### [Your goal]
Take the entries below and reproduce exactly the portion that begins at the line containing "Binder L52E and" and ends at the line containing "Binder H55E near", keeping both ends, dropping pictures, and adding nothing else.

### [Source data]
▬▬▬▬▬▬▬▬▬▬

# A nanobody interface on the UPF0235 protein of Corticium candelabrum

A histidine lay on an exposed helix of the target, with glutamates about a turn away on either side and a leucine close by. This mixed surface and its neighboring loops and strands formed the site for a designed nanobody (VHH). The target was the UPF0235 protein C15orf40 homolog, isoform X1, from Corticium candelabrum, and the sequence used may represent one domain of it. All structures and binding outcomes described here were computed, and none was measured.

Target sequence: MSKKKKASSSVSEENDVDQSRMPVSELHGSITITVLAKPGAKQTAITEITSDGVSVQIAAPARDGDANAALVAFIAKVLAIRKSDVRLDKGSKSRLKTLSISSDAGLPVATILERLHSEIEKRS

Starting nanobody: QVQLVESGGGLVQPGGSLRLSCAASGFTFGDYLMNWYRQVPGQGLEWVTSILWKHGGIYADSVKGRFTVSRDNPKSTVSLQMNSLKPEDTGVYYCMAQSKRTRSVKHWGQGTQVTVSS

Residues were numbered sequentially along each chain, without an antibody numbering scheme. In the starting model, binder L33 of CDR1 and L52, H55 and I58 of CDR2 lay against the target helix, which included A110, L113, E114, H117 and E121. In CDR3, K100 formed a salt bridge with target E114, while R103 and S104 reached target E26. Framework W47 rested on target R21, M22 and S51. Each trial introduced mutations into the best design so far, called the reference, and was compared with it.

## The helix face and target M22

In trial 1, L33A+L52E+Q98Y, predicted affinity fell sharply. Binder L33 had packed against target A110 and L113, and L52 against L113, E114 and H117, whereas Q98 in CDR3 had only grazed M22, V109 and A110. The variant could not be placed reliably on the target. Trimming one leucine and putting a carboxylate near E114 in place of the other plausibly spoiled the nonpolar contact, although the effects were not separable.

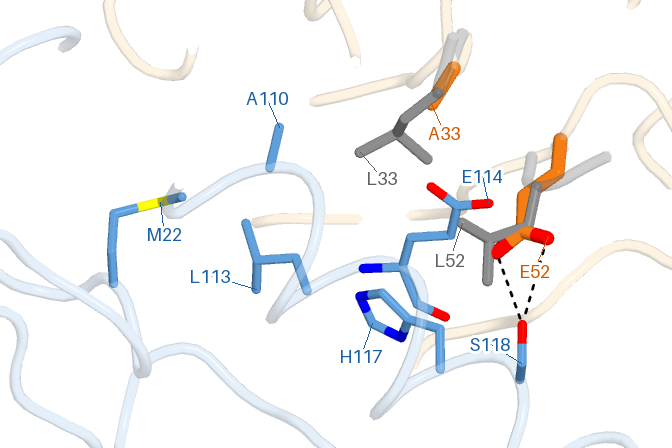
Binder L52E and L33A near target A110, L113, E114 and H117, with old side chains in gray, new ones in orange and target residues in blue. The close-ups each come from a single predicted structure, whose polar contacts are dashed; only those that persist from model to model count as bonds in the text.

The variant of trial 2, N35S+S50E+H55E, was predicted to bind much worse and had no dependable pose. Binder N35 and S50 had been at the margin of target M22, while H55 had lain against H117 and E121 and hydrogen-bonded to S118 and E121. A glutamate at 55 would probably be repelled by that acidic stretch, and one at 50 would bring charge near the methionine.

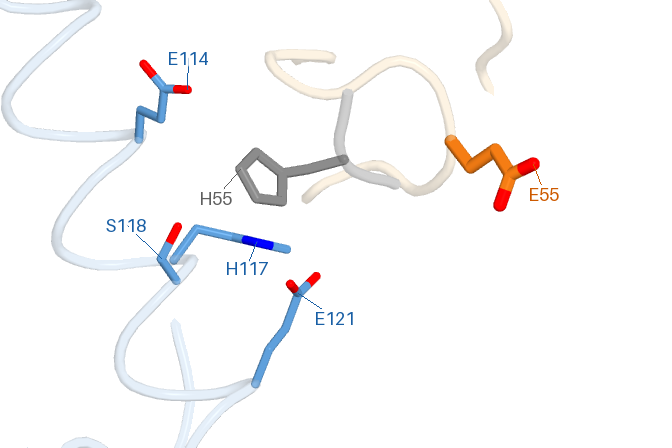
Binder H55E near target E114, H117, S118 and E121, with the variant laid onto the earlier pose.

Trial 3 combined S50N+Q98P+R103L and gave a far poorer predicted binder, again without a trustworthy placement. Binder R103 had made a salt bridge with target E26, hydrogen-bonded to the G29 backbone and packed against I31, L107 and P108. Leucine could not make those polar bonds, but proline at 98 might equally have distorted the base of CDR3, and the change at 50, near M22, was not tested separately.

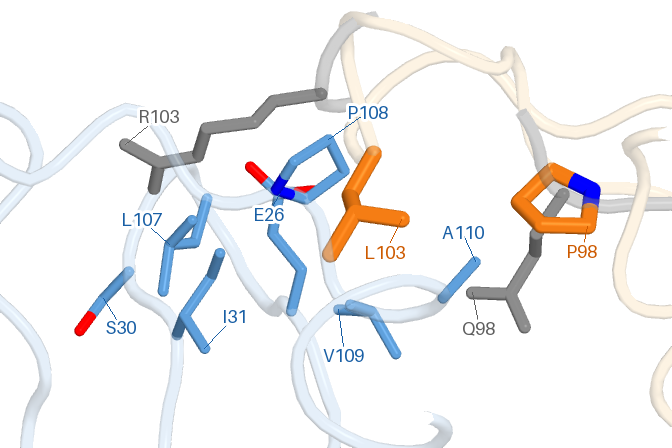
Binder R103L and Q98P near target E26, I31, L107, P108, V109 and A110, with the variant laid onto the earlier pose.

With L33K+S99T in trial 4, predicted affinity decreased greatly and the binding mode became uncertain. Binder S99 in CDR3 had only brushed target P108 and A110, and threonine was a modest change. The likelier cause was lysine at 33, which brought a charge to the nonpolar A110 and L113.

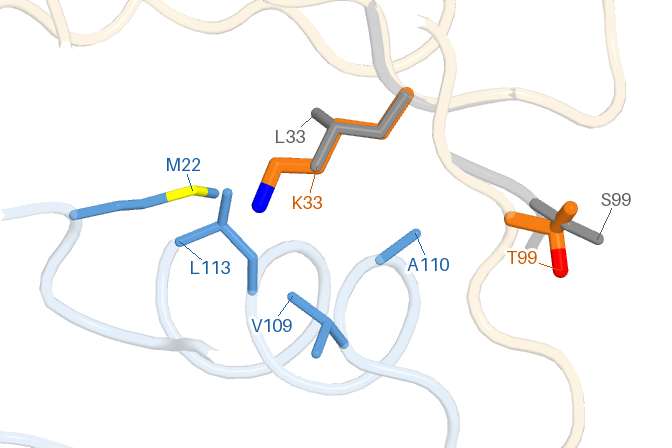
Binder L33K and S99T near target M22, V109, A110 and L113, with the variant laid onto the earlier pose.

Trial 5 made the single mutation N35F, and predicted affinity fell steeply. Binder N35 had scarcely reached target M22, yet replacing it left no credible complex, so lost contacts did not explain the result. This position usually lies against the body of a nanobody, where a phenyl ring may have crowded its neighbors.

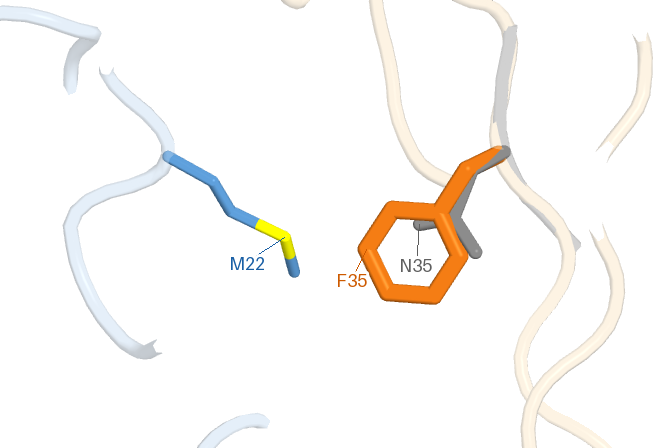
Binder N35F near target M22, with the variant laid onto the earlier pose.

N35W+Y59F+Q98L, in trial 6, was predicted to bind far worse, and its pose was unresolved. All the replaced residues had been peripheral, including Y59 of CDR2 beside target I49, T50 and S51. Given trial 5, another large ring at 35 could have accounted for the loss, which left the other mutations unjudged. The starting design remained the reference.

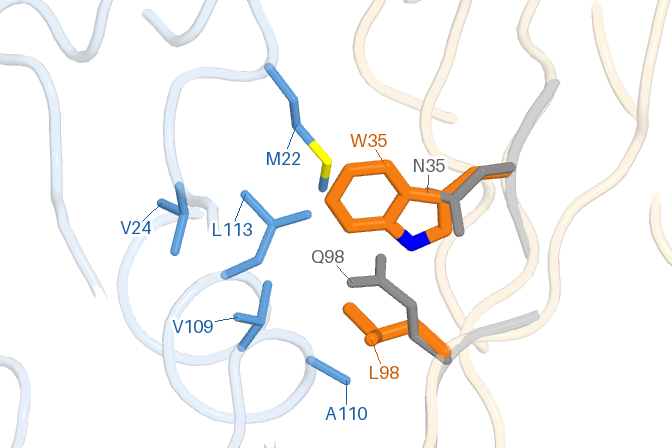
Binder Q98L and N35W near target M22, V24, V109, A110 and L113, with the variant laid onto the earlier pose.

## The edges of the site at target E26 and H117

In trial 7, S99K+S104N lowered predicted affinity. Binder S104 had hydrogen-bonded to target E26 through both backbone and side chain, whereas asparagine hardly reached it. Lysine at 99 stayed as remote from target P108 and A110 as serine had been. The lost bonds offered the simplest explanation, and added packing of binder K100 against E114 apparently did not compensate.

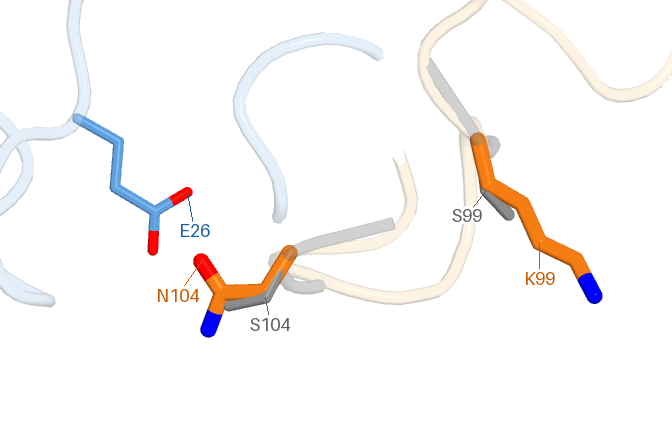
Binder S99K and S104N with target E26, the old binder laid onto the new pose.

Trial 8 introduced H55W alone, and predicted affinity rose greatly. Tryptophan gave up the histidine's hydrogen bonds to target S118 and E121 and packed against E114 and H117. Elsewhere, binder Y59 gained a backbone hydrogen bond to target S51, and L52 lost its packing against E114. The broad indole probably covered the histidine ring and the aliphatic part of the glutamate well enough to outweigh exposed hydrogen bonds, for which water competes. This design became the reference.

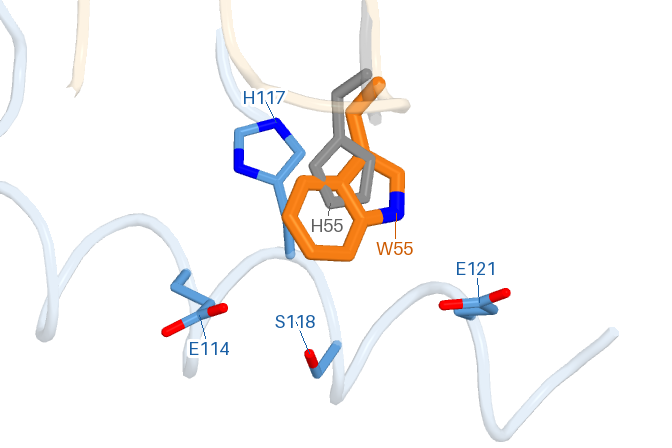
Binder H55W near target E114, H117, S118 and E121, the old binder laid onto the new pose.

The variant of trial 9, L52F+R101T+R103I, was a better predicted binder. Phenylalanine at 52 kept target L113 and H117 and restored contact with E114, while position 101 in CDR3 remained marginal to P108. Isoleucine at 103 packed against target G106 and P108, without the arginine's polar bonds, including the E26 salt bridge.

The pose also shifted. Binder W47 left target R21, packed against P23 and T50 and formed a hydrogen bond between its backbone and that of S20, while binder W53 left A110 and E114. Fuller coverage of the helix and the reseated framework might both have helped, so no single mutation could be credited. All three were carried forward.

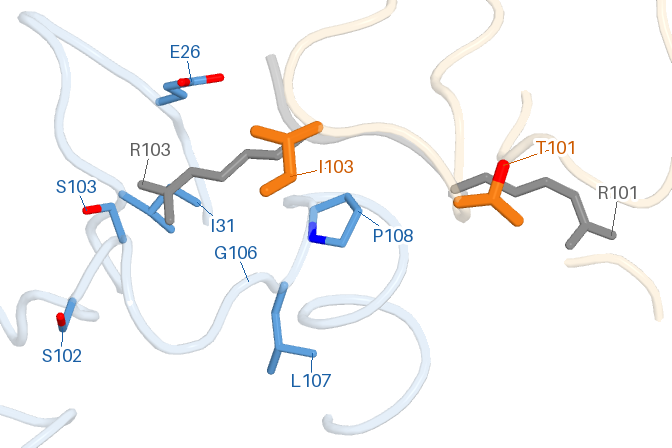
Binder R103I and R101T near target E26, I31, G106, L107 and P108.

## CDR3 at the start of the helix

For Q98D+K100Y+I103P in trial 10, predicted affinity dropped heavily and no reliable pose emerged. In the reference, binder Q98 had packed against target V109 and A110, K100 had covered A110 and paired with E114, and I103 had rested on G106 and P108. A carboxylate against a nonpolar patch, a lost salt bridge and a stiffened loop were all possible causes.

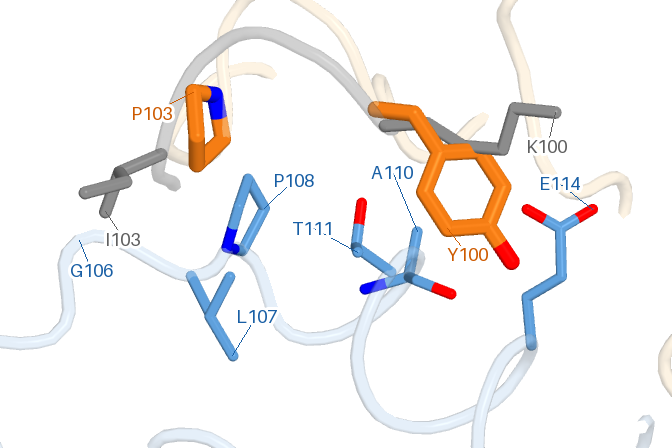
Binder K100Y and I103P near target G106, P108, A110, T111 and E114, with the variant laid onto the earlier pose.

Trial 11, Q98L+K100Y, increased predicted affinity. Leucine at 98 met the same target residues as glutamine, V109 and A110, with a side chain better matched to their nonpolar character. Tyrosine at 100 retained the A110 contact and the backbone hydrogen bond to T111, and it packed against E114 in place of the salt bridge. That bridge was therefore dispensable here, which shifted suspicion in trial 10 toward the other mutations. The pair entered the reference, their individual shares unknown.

▬▬▬▬▬▬▬▬▬▬

### [Answer space]
Binder L52E and L33A near target A110, L113, E114 and H117, with old side chains in gray, new ones in orange and target residues in blue. The close-ups each come from a single predicted structure, whose polar contacts are dashed; only those that persist from model to model count as bonds in the text.

The variant of trial 2, N35S+S50E+H55E, was predicted to bind much worse and had no dependable pose. Binder N35 and S50 had been at the margin of target M22, while H55 had lain against H117 and E121 and hydrogen-bonded to S118 and E121. A glutamate at 55 would probably be repelled by that acidic stretch, and one at 50 would bring charge near the methionine.

Binder H55E near target E114, H117, S118 and E121, with the variant laid onto the earlier pose.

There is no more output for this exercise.